なお本書は、教会のいうとおり偽書である可能性も当然存在する。
根拠としては
・貴族として生まれたオーランが、逆賊として追われる身になった5年後に刊行した本である。
・最終決戦など証人がいたとは思えない状況が多々ある。
・ゲルモニーク聖典の内容まで著述できるのは本編の内容とも矛盾する。
・逆賊シドルファスが偽物であったという点が事実かは疑わしい。
(事実だとしても証拠が残るはずがない)
・著者オーランと義父シドが戦う場面は史実に残らない場所ばかりなうえ、強すぎる
・オーランが異端者に対し「君には仲間がいる、僕もその仲間だ」と部下の前で叫んでいるが、事実だとしたらこの時点で問題である。
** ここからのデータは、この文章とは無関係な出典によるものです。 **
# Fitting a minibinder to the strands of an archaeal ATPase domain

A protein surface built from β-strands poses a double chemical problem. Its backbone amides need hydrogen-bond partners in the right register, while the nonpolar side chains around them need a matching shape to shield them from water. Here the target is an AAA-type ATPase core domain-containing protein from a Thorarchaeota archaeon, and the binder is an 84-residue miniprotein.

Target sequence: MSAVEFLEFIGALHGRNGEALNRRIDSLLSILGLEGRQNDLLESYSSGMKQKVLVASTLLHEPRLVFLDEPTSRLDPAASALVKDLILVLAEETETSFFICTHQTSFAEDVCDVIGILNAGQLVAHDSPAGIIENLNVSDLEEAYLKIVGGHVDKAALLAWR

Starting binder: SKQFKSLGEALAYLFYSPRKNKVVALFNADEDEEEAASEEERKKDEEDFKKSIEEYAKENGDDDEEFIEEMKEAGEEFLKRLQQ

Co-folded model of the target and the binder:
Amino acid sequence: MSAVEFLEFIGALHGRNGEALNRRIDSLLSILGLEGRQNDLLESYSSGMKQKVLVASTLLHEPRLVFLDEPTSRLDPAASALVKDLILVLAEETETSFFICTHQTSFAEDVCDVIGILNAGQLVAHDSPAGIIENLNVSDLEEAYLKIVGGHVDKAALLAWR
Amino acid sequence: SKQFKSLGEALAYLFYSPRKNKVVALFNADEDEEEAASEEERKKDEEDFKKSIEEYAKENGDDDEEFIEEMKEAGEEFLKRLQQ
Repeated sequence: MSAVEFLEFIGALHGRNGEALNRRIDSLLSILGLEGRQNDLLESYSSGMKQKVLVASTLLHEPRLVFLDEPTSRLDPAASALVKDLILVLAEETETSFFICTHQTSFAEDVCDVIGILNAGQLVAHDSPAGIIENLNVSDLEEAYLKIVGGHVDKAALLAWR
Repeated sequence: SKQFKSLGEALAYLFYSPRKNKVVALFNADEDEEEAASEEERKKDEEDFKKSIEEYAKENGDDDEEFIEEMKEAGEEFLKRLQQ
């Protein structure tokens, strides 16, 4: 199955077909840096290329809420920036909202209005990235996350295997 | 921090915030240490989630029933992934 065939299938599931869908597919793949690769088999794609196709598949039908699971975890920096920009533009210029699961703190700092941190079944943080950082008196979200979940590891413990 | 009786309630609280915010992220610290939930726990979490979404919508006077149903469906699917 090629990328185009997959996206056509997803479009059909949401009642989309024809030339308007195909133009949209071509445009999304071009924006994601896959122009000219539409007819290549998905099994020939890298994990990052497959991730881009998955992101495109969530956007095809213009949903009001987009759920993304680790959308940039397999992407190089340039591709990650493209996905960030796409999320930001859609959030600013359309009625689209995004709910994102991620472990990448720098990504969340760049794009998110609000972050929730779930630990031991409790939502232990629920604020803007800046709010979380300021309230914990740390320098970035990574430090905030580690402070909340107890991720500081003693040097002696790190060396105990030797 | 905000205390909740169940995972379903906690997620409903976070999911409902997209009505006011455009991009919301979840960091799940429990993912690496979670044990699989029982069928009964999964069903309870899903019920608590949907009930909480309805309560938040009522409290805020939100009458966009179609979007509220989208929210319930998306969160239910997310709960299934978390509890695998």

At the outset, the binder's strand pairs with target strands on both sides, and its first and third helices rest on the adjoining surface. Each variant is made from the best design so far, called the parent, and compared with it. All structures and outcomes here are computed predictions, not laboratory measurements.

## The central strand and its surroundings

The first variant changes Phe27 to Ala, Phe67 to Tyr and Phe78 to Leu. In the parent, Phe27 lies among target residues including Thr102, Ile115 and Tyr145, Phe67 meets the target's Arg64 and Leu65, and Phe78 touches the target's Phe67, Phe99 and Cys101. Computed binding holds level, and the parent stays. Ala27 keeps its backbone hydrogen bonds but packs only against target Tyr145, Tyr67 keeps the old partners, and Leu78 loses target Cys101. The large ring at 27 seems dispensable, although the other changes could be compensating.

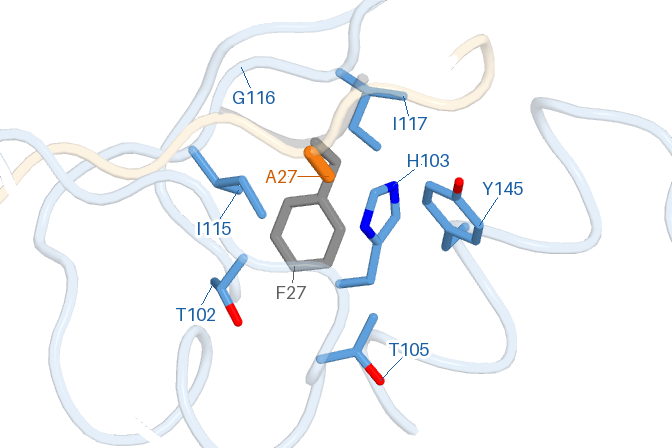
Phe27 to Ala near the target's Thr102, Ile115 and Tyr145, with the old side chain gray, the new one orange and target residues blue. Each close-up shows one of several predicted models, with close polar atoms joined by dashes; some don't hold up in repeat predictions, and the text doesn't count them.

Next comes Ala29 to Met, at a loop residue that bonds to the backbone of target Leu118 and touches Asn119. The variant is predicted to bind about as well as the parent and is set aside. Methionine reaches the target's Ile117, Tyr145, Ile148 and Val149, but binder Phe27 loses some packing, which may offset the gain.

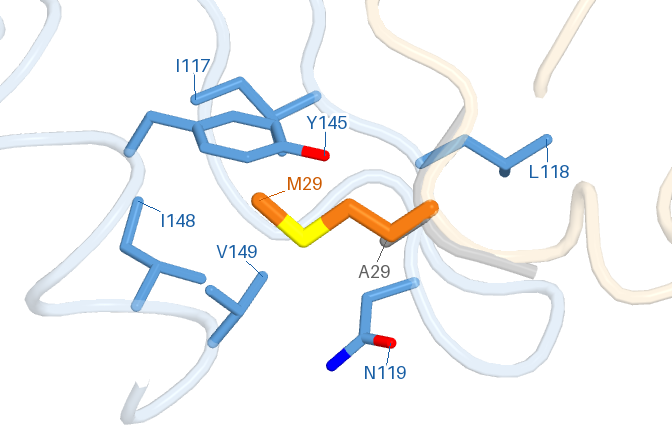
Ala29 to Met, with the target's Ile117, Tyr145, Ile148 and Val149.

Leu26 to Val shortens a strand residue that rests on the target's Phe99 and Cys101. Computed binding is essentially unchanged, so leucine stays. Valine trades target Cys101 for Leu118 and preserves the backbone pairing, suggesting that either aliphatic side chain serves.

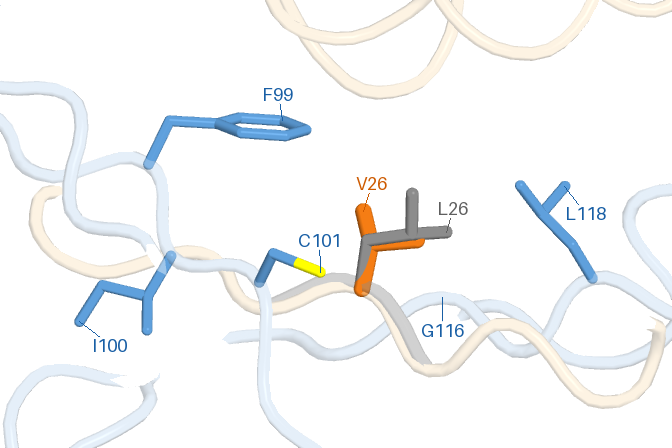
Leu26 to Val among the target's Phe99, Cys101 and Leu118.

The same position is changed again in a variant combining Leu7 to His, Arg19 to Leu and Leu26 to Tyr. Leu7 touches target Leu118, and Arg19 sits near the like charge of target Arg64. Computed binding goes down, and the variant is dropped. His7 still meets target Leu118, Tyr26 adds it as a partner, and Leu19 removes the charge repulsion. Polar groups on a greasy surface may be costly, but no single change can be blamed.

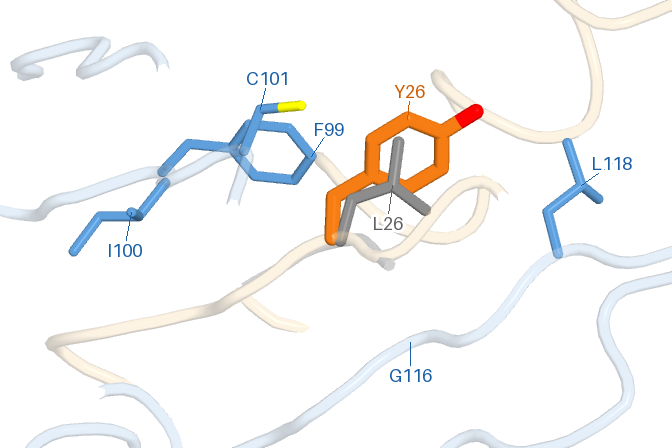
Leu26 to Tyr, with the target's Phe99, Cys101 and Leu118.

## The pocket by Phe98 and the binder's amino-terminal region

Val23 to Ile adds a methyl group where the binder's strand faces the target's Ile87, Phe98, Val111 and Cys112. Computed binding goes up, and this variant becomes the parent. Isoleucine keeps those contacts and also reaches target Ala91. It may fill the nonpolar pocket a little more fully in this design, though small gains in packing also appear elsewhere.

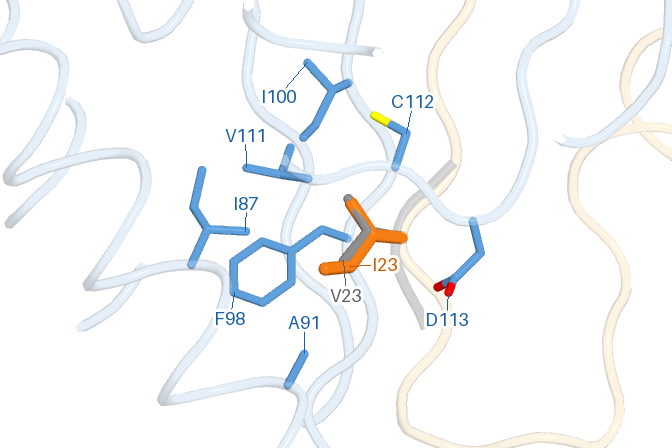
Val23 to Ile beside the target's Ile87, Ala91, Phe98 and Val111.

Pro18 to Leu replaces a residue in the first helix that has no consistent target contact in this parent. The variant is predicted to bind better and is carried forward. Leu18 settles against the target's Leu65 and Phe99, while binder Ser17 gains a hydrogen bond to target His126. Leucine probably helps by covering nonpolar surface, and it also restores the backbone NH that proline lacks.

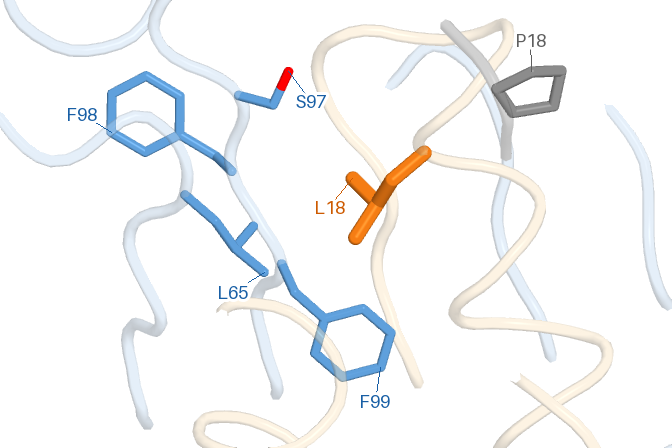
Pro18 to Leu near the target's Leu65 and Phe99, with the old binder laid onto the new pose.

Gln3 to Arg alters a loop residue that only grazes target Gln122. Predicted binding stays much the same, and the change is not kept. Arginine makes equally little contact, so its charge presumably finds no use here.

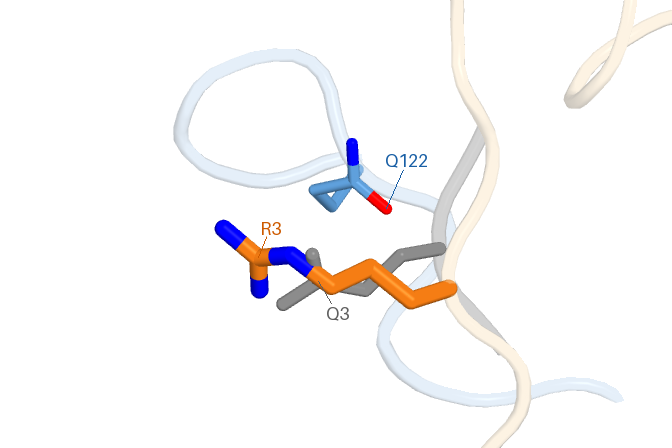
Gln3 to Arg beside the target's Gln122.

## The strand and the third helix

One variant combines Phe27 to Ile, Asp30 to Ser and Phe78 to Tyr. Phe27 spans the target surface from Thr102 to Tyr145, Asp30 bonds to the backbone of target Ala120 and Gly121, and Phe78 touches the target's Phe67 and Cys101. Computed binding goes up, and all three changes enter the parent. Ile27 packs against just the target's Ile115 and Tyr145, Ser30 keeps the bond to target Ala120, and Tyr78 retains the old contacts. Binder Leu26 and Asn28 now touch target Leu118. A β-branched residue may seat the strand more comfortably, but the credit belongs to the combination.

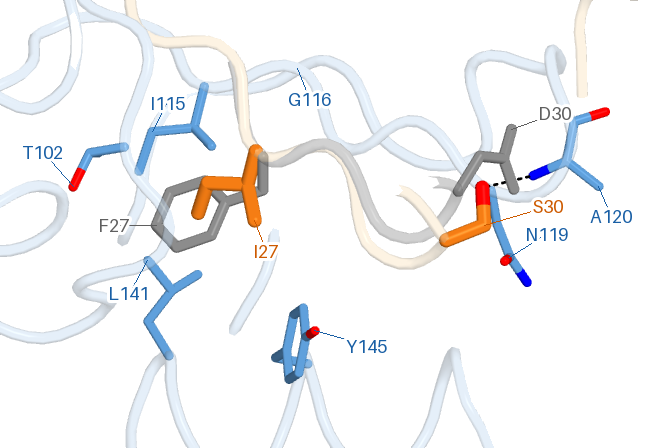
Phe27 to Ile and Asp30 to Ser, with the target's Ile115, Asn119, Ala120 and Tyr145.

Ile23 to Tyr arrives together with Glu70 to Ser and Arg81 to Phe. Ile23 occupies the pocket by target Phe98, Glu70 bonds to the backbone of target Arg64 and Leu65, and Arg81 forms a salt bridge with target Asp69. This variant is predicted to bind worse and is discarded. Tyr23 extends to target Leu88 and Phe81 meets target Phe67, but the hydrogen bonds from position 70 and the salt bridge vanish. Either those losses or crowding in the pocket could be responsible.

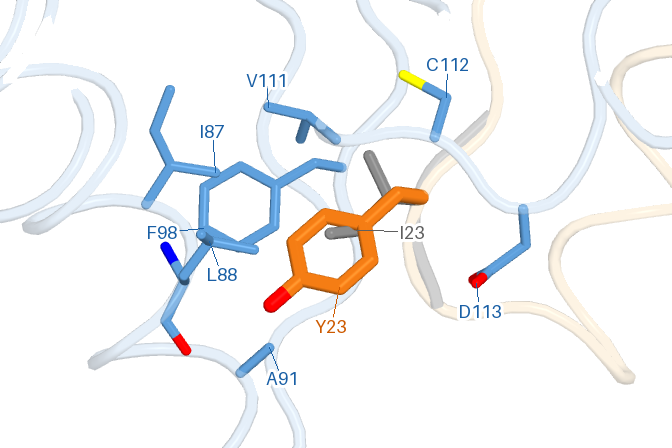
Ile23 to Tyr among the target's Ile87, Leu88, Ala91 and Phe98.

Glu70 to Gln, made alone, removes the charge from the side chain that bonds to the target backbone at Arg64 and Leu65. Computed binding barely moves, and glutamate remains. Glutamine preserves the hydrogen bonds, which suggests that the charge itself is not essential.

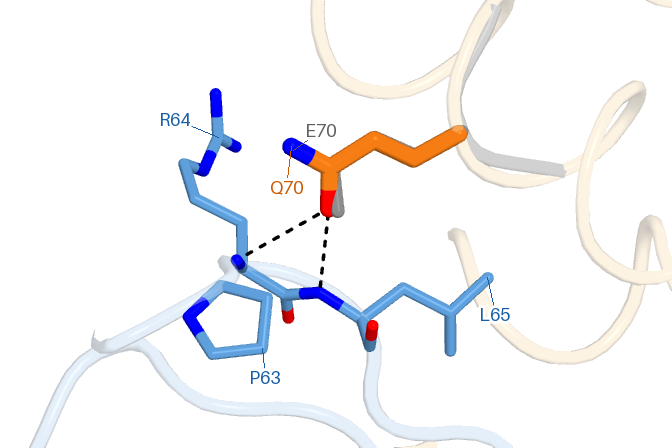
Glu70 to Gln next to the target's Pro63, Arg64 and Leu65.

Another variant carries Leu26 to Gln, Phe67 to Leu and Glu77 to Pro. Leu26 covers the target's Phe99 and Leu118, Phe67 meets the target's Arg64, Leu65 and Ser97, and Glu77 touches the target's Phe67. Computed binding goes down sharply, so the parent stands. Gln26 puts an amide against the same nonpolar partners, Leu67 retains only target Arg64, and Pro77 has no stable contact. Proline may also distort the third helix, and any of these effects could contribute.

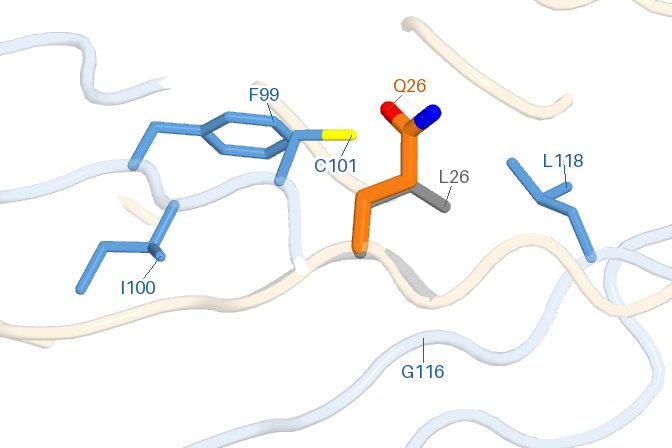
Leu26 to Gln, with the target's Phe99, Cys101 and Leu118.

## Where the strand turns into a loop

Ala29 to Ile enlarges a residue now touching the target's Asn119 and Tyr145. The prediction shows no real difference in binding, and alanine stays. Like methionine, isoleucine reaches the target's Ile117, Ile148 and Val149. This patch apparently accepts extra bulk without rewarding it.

・研究している人物が直系の子孫と思われ、解釈にも偏りがある可能性がある。
などなど。

  • ゲーム本編の描写は、デュライ白書を元にアラズラムが執筆した「ブレイブストーリー」という書物の内容という設定。
    つまり我々プレイヤーが目にしたもの全てがデュライ白書に記されていたわけではなく、アラズラムによる脚色が為されている可能性が高い(特に先祖の強さ・オーランの台詞などはオーラン本人が書いたとしたらだいぶイタい(笑))。
    というかオーランの知らない所で起こっているエピソードが大半なので、ブレイブストーリー自体「デュライ白書を元にした半フィクション小説」なのかも知れない。
    ルカヴィについても(描写を見る限りは)オーランは知らなかったはずなので、デュライ白書の中で黒幕とされた教会にアラズラムが配慮して「教会を傀儡にしていた更なる黒幕」として追加されたのではないだろうか。
  • と言われるが、アラズラムは「歴史学者」である。この世界ではあまり例を見ない、宗教家としての研究者ではなく、歴史そのものを研究する探究者である。
    「デュライ白書」のみを読んで戯言を言っているような人物では無く、元々歴史や史実に精通した人物なのだ。
    • ラムザ達は大陸全土で転戦し、様々な大規模の戦いに身を投じている他、各地ショップを利用したり、冒険者稼業を行ったり(儲け話)もしている。
      そういった活動をしていれば、ラムザらしき人物の大小様々な記録や言い伝えが残るはず。
      アラズラムは先祖の汚名を雪ぐ為にありとあらゆる資料や記録を集めた結果、各地の歴史や伝記を正しく読み解き、それらの真実を繋ぎ合わせ、裏の「真」にたどり着いた。恐らくはそうして「ブレイブストーリー」が紡ぎ出されたのだろう。
      この「デュライ白書」は、それらを一つに繋ぎ合わせる最後のピースとして役立ったのだと思う。